Data records:
++++

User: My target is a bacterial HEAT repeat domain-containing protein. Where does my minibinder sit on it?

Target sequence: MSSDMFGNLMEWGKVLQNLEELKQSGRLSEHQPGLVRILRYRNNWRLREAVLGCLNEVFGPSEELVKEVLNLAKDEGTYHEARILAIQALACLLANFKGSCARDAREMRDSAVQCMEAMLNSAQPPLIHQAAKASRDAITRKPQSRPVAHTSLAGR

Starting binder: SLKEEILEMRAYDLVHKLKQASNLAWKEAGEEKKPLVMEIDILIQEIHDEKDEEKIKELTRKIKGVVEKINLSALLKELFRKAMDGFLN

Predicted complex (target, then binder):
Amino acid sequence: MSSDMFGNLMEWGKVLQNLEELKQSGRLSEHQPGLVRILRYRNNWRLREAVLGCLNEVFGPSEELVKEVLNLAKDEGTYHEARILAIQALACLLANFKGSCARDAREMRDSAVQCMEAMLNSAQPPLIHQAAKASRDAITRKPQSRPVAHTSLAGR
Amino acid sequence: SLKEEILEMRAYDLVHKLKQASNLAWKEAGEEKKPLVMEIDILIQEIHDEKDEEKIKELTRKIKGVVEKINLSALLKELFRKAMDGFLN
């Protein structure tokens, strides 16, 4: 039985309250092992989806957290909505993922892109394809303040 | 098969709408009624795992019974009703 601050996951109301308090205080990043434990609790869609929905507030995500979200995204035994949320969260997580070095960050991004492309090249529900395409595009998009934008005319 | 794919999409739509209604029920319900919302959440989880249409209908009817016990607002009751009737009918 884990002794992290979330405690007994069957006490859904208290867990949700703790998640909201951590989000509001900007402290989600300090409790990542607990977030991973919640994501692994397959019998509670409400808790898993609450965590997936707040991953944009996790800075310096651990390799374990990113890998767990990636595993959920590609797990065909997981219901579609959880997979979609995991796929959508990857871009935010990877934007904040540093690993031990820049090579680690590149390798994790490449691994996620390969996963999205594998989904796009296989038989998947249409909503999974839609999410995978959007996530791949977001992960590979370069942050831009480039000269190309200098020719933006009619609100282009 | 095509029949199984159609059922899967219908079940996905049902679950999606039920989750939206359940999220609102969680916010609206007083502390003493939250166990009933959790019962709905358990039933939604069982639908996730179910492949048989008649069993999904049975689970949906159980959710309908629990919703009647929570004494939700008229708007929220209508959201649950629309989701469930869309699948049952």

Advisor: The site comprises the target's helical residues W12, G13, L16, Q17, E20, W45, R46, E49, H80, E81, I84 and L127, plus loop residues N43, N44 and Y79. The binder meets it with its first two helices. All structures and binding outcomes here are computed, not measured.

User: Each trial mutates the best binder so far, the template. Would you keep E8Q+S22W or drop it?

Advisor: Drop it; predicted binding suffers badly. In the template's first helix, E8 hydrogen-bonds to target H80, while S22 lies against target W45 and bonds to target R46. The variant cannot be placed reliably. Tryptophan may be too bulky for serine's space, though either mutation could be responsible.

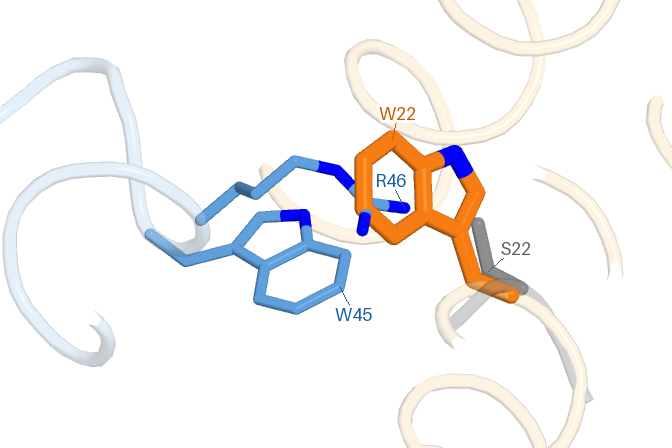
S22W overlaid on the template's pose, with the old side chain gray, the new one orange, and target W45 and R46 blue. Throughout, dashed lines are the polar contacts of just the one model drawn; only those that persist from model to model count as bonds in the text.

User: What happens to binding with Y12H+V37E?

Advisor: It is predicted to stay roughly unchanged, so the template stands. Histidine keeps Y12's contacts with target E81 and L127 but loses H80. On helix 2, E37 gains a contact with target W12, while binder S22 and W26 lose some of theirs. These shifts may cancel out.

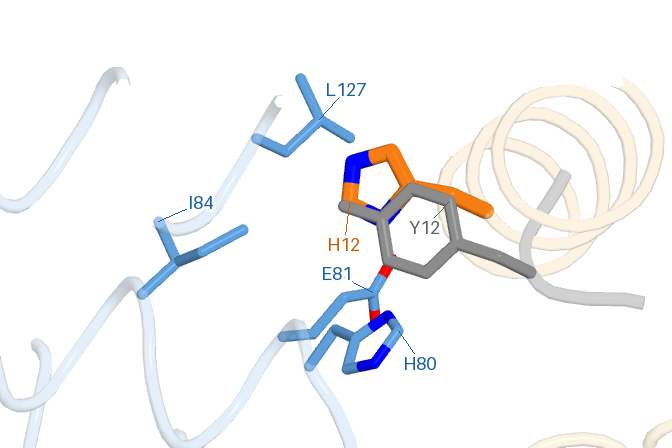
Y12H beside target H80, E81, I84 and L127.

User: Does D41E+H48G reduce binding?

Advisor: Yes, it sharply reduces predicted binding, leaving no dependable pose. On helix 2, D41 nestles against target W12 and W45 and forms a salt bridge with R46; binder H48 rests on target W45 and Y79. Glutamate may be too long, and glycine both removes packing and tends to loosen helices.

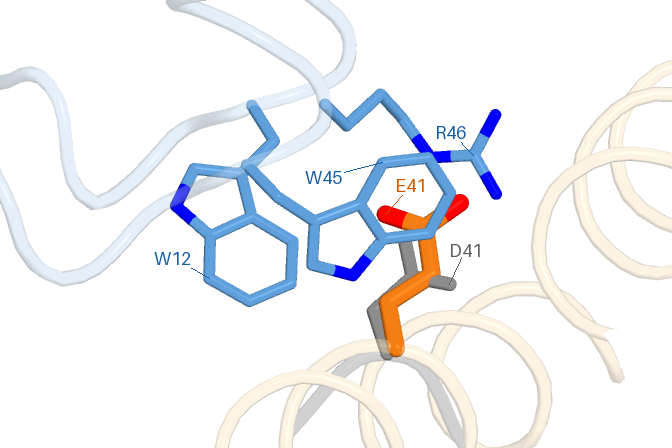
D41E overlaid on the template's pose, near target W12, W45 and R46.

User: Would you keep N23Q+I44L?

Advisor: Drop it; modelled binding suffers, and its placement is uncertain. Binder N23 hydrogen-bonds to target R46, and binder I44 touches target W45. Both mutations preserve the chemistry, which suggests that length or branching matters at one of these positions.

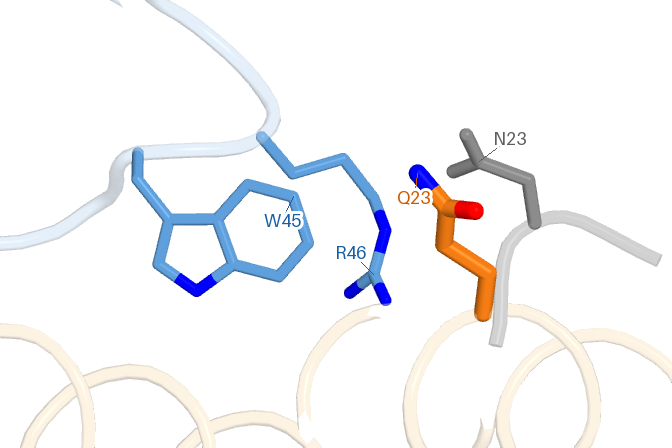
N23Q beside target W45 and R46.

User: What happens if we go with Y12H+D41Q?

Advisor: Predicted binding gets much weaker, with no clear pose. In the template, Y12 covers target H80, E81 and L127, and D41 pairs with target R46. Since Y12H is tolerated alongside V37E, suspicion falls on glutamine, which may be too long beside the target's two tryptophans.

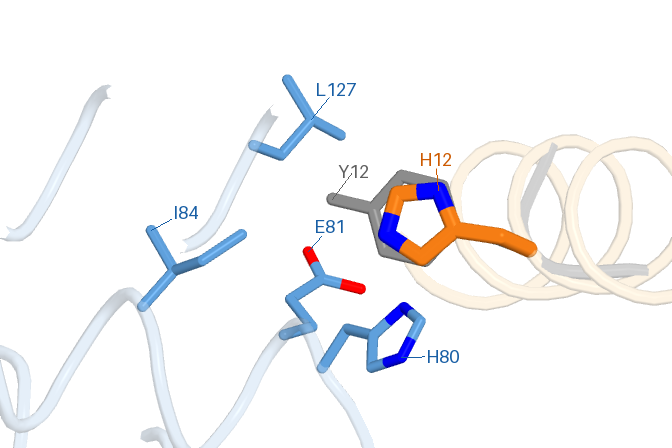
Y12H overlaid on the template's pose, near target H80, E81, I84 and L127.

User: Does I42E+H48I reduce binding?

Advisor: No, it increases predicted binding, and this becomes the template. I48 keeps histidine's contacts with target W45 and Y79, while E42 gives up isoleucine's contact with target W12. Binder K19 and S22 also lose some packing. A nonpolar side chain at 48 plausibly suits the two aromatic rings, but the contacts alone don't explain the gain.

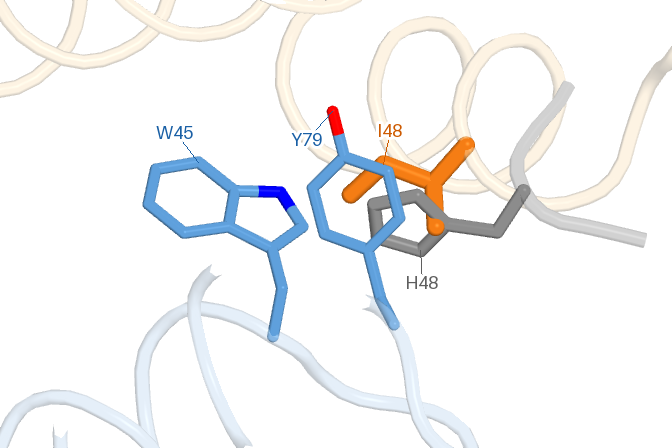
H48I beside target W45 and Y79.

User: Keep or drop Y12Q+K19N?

++++

▸ **Task directions**: Retype only the lines from the line with "D41E overlaid on" through the last line of the data. Keep both ends and skip the pictures.

▸ **Task response**:
D41E overlaid on the template's pose, near target W12, W45 and R46.

User: Would you keep N23Q+I44L?

Advisor: Drop it; modelled binding suffers, and its placement is uncertain. Binder N23 hydrogen-bonds to target R46, and binder I44 touches target W45. Both mutations preserve the chemistry, which suggests that length or branching matters at one of these positions.

N23Q beside target W45 and R46.

User: What happens if we go with Y12H+D41Q?

Advisor: Predicted binding gets much weaker, with no clear pose. In the template, Y12 covers target H80, E81 and L127, and D41 pairs with target R46. Since Y12H is tolerated alongside V37E, suspicion falls on glutamine, which may be too long beside the target's two tryptophans.

Y12H overlaid on the template's pose, near target H80, E81, I84 and L127.

User: Does I42E+H48I reduce binding?

Advisor: No, it increases predicted binding, and this becomes the template. I48 keeps histidine's contacts with target W45 and Y79, while E42 gives up isoleucine's contact with target W12. Binder K19 and S22 also lose some packing. A nonpolar side chain at 48 plausibly suits the two aromatic rings, but the contacts alone don't explain the gain.

H48I beside target W45 and Y79.

User: Keep or drop Y12Q+K19N?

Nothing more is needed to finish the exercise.